» Provided material
______

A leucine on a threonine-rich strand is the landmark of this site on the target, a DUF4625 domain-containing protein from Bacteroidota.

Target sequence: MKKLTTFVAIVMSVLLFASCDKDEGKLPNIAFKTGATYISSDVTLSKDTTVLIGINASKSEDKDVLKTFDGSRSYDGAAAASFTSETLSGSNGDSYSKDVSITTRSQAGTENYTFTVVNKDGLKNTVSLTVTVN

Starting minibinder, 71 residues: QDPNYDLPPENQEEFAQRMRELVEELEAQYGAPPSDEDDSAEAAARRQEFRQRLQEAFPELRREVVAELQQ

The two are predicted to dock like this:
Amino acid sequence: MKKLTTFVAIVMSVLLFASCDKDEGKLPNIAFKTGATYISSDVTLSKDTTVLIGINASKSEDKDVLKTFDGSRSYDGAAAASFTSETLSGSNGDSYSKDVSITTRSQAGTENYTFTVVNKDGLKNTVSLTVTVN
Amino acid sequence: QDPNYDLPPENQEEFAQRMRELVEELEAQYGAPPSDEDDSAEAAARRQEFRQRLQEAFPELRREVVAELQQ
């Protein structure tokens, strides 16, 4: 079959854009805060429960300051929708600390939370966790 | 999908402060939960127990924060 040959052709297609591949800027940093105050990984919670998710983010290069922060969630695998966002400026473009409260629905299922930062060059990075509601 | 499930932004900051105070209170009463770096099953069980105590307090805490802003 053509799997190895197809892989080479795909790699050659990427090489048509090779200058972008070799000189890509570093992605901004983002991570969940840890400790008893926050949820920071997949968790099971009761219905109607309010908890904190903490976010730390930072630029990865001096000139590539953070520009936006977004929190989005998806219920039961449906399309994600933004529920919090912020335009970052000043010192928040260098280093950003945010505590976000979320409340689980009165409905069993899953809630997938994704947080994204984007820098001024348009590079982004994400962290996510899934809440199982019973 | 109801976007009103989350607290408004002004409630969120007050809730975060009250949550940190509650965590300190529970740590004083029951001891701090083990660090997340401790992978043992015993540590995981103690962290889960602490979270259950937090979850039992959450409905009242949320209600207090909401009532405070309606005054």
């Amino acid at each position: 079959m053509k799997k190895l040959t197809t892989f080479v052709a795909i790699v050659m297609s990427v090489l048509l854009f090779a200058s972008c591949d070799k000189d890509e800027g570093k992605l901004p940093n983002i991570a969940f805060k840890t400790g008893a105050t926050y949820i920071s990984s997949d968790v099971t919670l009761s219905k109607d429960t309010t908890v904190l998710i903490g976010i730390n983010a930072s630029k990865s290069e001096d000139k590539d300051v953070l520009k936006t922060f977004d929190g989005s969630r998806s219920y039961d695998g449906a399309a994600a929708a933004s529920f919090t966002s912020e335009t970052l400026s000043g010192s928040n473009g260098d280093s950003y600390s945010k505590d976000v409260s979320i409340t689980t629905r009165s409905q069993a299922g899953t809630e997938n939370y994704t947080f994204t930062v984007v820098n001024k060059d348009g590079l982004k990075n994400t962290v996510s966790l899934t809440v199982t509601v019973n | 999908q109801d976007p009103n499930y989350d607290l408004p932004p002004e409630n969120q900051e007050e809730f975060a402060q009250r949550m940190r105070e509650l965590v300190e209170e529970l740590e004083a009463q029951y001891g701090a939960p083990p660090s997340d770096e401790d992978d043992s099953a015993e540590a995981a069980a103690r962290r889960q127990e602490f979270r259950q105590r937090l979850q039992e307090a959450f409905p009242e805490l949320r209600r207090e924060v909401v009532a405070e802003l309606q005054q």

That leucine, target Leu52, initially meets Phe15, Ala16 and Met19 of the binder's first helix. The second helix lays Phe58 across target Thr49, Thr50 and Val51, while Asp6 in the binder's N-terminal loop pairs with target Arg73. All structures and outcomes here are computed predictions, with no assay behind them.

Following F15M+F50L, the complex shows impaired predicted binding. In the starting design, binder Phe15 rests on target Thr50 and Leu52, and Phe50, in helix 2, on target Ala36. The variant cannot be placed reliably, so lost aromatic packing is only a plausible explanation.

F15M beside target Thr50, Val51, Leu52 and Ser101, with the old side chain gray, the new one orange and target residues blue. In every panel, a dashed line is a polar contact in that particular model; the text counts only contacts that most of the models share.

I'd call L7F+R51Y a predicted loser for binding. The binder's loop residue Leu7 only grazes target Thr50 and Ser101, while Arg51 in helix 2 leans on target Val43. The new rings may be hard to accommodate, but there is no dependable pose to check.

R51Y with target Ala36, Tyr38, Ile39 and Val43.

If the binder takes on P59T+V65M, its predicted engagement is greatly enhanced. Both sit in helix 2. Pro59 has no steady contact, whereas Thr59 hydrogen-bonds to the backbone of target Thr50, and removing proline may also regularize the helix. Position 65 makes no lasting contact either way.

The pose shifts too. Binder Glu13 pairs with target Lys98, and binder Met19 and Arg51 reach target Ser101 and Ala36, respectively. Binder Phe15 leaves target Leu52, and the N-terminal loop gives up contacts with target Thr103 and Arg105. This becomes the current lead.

______

Copy each line in the listing where "QDPNYDLPPENQEEFAQRMRELVEELEAQYGAPPSDEDDSAEAAARRQEFRQRLQEAFPELRREVVAELQQ" appears.

» Solved problem
Starting minibinder, 71 residues: QDPNYDLPPENQEEFAQRMRELVEELEAQYGAPPSDEDDSAEAAARRQEFRQRLQEAFPELRREVVAELQQ
Amino acid sequence: QDPNYDLPPENQEEFAQRMRELVEELEAQYGAPPSDEDDSAEAAARRQEFRQRLQEAFPELRREVVAELQQ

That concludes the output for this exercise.